## DESCRIPTION OF THE TASK
Go through the data line by line from the top, retyping each exactly, and end with the line that contains "Computed backbone of".

[Records from a data source]
# # # #

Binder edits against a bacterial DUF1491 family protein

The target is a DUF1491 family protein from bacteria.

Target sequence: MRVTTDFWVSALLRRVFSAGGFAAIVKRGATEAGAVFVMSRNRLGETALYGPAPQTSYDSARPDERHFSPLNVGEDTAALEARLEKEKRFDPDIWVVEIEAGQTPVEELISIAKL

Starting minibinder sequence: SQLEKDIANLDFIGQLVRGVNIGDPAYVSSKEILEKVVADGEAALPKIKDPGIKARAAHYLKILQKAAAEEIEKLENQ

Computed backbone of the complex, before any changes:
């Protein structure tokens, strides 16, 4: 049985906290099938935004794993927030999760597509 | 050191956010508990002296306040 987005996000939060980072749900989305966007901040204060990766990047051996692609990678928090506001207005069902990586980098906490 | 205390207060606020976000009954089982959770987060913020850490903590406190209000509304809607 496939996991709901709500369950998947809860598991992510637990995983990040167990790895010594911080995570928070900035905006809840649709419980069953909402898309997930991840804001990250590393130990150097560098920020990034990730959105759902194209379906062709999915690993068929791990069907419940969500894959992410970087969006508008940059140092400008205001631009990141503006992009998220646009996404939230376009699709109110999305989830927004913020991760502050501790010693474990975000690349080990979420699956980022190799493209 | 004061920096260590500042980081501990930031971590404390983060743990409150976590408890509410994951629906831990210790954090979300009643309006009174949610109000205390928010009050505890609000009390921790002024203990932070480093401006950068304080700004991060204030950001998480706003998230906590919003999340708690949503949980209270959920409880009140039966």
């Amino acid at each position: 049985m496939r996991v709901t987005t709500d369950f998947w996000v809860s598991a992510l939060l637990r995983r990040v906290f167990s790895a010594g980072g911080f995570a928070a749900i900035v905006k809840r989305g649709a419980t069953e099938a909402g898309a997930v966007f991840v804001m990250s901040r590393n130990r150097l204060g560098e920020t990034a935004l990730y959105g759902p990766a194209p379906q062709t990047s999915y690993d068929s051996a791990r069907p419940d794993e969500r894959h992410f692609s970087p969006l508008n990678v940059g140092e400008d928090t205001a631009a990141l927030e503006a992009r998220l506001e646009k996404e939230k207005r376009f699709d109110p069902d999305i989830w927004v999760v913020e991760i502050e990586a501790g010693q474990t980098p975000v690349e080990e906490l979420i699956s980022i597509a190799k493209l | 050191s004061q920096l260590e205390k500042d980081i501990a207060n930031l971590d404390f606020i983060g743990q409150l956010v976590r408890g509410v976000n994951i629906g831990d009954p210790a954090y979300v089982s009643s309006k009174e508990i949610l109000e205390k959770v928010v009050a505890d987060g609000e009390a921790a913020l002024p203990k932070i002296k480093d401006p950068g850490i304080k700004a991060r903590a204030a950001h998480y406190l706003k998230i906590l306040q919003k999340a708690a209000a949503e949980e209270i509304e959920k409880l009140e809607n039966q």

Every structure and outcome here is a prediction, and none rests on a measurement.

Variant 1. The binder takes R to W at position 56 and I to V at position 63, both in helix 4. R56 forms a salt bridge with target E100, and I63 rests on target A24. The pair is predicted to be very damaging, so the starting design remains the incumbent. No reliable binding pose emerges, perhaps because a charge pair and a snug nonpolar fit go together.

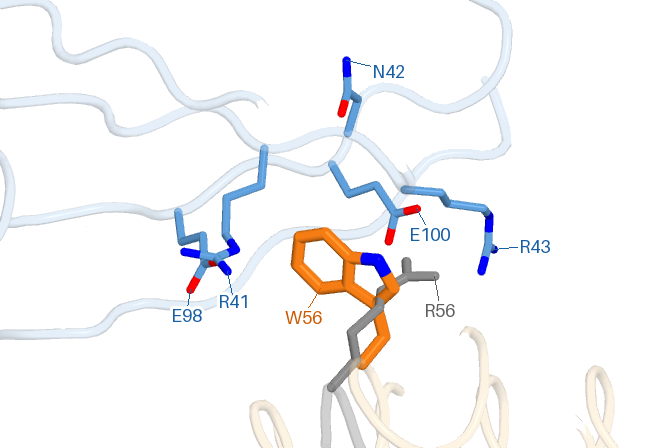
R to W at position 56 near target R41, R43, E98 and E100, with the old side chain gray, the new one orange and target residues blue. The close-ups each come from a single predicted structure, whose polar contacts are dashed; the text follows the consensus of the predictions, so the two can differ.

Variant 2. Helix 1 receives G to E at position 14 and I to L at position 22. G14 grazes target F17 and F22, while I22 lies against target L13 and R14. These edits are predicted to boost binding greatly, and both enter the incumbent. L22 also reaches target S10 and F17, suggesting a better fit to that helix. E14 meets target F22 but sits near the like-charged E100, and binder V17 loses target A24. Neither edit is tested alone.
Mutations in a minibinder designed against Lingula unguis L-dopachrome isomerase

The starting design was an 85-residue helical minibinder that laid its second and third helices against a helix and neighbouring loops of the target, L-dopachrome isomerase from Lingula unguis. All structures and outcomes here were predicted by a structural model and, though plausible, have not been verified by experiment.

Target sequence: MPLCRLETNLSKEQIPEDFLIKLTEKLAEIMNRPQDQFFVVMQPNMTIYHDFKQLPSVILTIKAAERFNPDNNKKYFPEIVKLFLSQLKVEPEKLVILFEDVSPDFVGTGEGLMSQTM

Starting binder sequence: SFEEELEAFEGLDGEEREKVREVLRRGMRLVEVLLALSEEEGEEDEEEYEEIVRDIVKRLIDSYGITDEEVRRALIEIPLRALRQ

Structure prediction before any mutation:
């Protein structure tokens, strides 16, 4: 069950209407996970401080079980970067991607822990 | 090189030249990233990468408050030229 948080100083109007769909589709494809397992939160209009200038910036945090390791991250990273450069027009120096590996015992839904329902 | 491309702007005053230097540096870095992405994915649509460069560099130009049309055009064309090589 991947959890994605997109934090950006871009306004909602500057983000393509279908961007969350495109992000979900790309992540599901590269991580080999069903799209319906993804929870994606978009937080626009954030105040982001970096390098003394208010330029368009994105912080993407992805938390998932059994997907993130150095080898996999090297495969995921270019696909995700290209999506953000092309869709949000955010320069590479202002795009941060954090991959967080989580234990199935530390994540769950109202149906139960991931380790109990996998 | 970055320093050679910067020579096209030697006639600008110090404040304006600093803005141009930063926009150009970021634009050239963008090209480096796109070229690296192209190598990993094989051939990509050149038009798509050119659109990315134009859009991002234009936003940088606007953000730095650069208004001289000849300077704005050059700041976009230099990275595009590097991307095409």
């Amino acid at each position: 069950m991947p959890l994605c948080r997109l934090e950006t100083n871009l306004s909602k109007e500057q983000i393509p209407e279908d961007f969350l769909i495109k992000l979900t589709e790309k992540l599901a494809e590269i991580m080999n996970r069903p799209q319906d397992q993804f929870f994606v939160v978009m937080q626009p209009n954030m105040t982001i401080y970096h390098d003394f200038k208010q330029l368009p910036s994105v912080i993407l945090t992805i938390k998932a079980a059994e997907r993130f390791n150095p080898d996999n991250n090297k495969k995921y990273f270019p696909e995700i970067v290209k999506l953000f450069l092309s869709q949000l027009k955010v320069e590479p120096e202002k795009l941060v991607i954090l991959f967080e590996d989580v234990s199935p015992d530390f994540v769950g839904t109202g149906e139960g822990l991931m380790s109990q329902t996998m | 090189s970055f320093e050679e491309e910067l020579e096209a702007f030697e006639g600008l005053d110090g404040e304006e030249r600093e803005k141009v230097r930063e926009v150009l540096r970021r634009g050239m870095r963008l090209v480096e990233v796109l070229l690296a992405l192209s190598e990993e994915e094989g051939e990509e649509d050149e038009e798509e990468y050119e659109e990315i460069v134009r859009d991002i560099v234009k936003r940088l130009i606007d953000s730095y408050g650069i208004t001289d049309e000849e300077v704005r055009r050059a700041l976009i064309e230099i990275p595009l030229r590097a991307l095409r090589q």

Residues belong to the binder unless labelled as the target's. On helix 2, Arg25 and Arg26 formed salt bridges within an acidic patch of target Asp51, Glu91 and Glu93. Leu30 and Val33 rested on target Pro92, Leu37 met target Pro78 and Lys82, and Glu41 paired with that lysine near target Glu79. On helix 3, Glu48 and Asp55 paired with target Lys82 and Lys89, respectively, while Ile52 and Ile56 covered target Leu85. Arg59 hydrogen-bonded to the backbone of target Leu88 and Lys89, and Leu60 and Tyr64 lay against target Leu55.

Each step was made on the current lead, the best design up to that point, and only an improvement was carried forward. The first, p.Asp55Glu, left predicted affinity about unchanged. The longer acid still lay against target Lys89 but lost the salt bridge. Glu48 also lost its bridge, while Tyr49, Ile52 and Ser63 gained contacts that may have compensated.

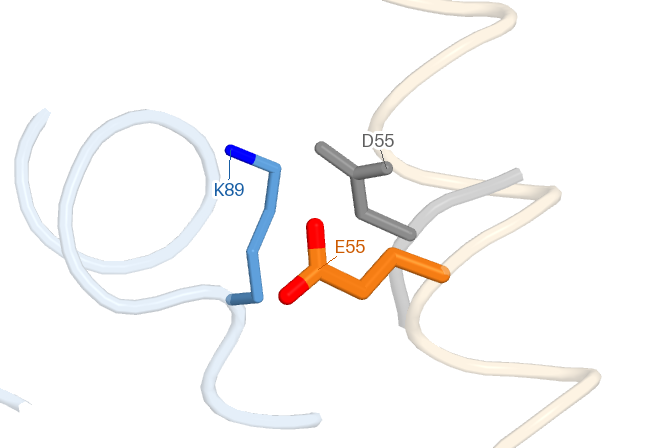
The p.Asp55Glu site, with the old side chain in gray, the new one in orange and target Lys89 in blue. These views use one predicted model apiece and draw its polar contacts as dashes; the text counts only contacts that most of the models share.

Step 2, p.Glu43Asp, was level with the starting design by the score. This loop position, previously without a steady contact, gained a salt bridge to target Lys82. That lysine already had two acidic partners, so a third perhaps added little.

# # # #

## RESULT OF THIS TASK
Binder edits against a bacterial DUF1491 family protein

The target is a DUF1491 family protein from bacteria.

Target sequence: MRVTTDFWVSALLRRVFSAGGFAAIVKRGATEAGAVFVMSRNRLGETALYGPAPQTSYDSARPDERHFSPLNVGEDTAALEARLEKEKRFDPDIWVVEIEAGQTPVEELISIAKL

Starting minibinder sequence: SQLEKDIANLDFIGQLVRGVNIGDPAYVSSKEILEKVVADGEAALPKIKDPGIKARAAHYLKILQKAAAEEIEKLENQ

Computed backbone of the complex, before any changes:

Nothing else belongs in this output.